**WHAT IS REQUIRED:** Print the lines below from the line with "HC Glu54Val near target Lys73 and Arg75." to the line with "HC Gly32Asn near target Pro10 and Leu77." exactly, keeping both ends, and print no pictures.

[Records from a data collection]

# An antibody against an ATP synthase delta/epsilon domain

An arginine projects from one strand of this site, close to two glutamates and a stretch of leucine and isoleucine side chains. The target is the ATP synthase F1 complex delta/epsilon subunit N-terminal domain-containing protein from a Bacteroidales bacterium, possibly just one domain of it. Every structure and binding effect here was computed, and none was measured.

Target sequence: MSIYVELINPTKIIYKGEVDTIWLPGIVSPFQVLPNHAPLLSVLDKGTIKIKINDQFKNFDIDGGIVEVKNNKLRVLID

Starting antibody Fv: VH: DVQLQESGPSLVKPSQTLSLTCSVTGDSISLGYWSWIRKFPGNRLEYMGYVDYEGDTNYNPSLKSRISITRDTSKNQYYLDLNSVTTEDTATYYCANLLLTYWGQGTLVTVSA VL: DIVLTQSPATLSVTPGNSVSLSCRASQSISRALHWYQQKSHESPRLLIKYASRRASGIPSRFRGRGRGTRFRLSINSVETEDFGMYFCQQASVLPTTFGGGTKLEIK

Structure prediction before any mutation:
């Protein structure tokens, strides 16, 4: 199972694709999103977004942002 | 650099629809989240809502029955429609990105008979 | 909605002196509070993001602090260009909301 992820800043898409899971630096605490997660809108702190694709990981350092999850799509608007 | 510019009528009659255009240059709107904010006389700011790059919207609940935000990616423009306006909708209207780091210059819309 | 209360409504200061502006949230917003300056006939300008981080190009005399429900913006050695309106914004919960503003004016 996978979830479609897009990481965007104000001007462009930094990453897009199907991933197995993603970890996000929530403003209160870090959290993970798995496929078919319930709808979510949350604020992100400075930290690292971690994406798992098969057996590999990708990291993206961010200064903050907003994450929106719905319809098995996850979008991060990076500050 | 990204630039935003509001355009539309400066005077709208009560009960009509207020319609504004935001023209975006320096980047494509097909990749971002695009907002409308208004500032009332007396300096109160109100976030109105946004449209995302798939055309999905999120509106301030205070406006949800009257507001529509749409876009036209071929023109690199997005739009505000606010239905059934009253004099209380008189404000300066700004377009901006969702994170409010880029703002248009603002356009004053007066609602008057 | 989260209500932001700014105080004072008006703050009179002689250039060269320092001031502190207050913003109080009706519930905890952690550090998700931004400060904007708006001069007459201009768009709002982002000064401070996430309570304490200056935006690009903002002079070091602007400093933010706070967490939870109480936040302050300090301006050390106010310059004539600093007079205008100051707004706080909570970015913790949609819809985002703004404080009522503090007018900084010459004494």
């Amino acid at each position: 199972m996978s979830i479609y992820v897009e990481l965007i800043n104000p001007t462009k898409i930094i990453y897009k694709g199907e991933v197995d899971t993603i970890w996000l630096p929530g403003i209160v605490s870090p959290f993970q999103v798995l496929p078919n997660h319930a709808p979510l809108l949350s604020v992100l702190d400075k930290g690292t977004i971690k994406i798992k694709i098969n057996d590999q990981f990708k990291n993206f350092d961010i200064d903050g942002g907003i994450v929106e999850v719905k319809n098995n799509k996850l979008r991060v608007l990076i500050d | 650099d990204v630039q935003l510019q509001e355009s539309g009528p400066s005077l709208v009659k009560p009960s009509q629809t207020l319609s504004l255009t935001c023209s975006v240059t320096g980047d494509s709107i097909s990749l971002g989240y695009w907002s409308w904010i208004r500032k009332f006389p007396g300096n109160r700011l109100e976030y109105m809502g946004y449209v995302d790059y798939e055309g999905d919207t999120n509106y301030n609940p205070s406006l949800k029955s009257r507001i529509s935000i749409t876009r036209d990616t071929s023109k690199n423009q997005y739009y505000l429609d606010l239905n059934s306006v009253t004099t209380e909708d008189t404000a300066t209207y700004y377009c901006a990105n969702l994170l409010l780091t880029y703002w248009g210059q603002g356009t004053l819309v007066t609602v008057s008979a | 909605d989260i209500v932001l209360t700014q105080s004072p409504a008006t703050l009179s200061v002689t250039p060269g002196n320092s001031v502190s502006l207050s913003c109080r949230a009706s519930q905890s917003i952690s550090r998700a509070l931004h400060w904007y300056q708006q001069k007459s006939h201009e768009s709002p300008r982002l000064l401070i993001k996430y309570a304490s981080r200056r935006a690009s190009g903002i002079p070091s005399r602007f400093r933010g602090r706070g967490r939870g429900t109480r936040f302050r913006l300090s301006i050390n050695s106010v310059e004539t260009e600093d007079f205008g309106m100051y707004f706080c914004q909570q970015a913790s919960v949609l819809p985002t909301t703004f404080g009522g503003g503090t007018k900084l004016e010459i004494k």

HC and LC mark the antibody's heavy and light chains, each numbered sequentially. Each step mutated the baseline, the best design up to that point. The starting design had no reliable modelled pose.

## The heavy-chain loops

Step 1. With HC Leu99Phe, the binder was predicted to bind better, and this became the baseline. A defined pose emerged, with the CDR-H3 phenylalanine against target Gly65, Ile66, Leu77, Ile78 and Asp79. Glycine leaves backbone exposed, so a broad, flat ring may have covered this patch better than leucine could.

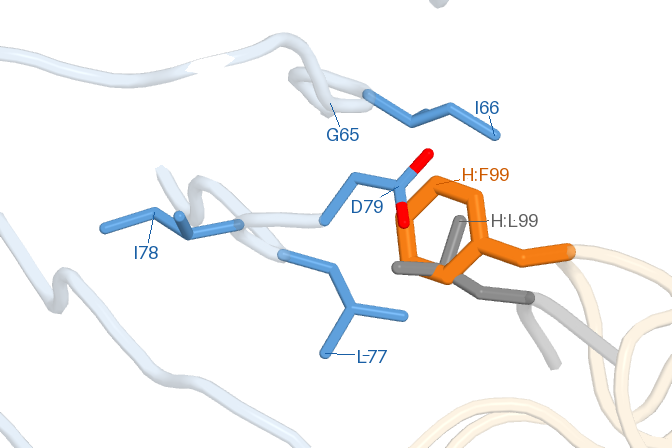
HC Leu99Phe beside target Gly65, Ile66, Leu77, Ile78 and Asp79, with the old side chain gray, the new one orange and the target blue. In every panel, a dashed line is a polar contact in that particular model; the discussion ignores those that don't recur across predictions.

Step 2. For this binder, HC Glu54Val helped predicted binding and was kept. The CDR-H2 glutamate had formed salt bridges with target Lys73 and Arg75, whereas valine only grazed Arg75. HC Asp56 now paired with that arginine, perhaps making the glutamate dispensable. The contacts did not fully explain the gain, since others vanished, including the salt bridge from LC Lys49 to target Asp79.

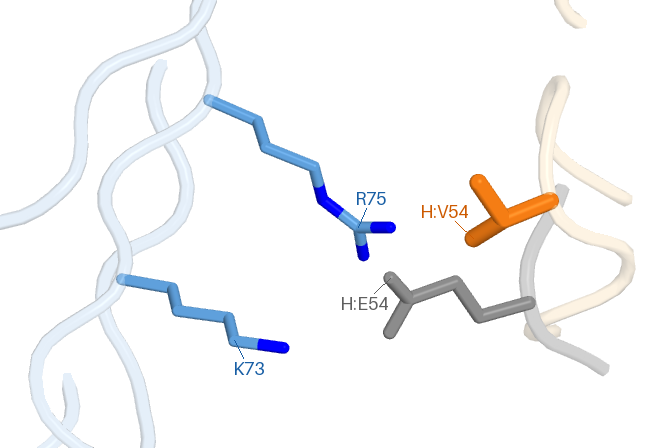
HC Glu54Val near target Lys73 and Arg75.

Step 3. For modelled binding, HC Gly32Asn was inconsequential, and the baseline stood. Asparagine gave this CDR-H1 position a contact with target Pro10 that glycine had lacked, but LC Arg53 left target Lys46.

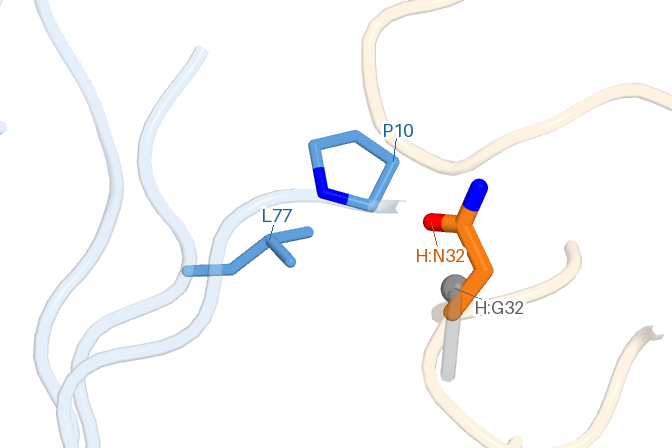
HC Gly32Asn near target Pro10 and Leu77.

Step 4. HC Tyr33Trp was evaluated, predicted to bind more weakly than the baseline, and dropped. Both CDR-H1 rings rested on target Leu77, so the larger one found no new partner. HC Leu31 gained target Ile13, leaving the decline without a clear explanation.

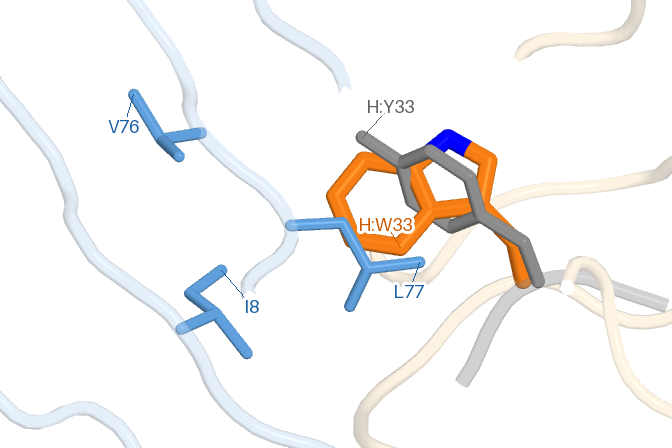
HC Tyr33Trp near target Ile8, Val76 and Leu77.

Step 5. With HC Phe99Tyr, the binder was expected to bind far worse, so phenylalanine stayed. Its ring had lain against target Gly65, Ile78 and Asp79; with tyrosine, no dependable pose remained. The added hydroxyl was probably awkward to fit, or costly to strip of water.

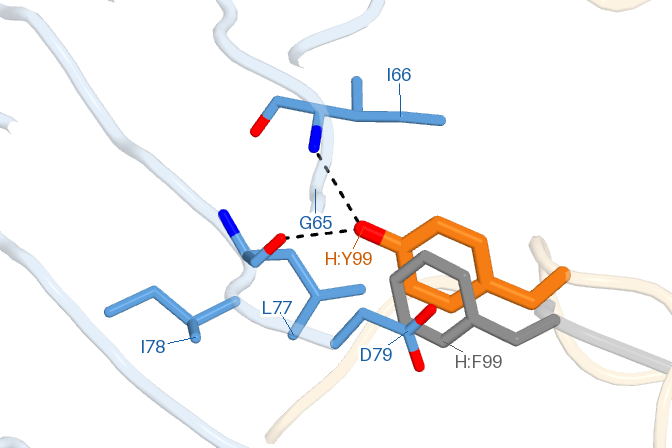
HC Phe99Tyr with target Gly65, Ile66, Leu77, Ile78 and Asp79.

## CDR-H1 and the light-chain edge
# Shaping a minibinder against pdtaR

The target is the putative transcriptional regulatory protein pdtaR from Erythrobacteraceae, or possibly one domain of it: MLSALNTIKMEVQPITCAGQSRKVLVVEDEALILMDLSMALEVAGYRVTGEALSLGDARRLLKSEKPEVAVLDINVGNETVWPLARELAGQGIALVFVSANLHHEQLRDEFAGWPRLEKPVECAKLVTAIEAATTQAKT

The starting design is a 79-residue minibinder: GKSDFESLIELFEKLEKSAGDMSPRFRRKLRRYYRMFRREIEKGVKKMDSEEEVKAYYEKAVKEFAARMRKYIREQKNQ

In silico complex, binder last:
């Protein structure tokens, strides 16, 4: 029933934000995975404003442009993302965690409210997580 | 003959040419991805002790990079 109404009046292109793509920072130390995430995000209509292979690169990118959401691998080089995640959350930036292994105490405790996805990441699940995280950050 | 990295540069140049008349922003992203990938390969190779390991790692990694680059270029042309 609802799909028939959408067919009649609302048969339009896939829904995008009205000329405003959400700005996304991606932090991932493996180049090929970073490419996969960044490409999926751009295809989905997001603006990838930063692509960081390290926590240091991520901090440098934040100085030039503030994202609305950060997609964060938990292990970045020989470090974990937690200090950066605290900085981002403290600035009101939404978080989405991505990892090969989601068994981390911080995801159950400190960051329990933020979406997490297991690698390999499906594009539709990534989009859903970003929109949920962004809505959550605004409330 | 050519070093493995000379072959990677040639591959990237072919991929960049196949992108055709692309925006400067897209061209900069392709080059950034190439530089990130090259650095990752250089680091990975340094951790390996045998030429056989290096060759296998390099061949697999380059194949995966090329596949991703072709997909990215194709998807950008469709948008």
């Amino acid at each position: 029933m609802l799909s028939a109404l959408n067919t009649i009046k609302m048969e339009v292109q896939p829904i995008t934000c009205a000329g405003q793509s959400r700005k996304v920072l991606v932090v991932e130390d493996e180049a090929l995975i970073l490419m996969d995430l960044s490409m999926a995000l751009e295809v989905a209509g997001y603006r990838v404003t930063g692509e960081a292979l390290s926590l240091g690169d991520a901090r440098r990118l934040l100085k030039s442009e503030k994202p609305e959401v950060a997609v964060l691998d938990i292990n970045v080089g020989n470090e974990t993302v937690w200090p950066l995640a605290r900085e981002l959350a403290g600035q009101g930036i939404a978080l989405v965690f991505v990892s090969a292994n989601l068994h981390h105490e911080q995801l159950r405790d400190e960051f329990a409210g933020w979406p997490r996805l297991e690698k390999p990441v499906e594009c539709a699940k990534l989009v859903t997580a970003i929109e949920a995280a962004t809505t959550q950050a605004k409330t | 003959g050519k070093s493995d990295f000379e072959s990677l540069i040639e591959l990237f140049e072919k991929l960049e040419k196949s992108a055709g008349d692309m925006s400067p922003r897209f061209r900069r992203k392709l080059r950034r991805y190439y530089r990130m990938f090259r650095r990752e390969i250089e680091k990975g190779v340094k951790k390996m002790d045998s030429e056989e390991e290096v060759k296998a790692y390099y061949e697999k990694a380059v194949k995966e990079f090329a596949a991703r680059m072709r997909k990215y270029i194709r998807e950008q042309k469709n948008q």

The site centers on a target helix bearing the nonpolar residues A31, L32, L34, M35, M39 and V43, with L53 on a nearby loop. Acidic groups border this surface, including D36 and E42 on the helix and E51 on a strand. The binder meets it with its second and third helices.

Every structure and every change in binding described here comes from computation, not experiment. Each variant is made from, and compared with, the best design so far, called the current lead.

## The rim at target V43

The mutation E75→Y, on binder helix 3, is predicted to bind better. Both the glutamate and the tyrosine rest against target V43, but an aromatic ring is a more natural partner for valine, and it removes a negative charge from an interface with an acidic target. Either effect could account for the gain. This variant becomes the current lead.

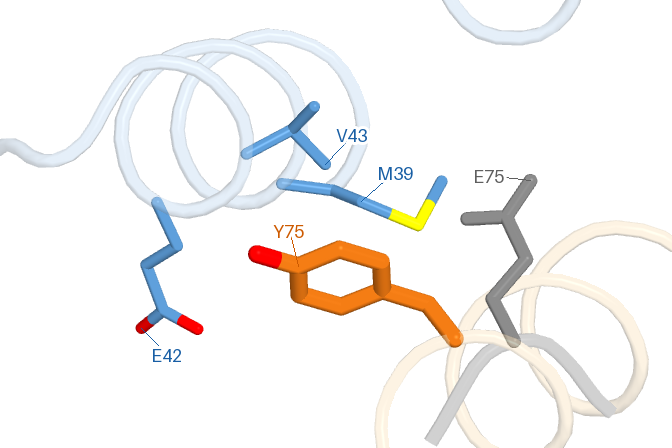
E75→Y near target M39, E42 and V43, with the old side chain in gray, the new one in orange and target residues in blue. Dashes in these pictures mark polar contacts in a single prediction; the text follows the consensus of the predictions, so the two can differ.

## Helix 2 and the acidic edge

**RESULT OF THIS EXERCISE:**
HC Glu54Val near target Lys73 and Arg75.

Step 3. For modelled binding, HC Gly32Asn was inconsequential, and the baseline stood. Asparagine gave this CDR-H1 position a contact with target Pro10 that glycine had lacked, but LC Arg53 left target Lys46.

HC Gly32Asn near target Pro10 and Leu77.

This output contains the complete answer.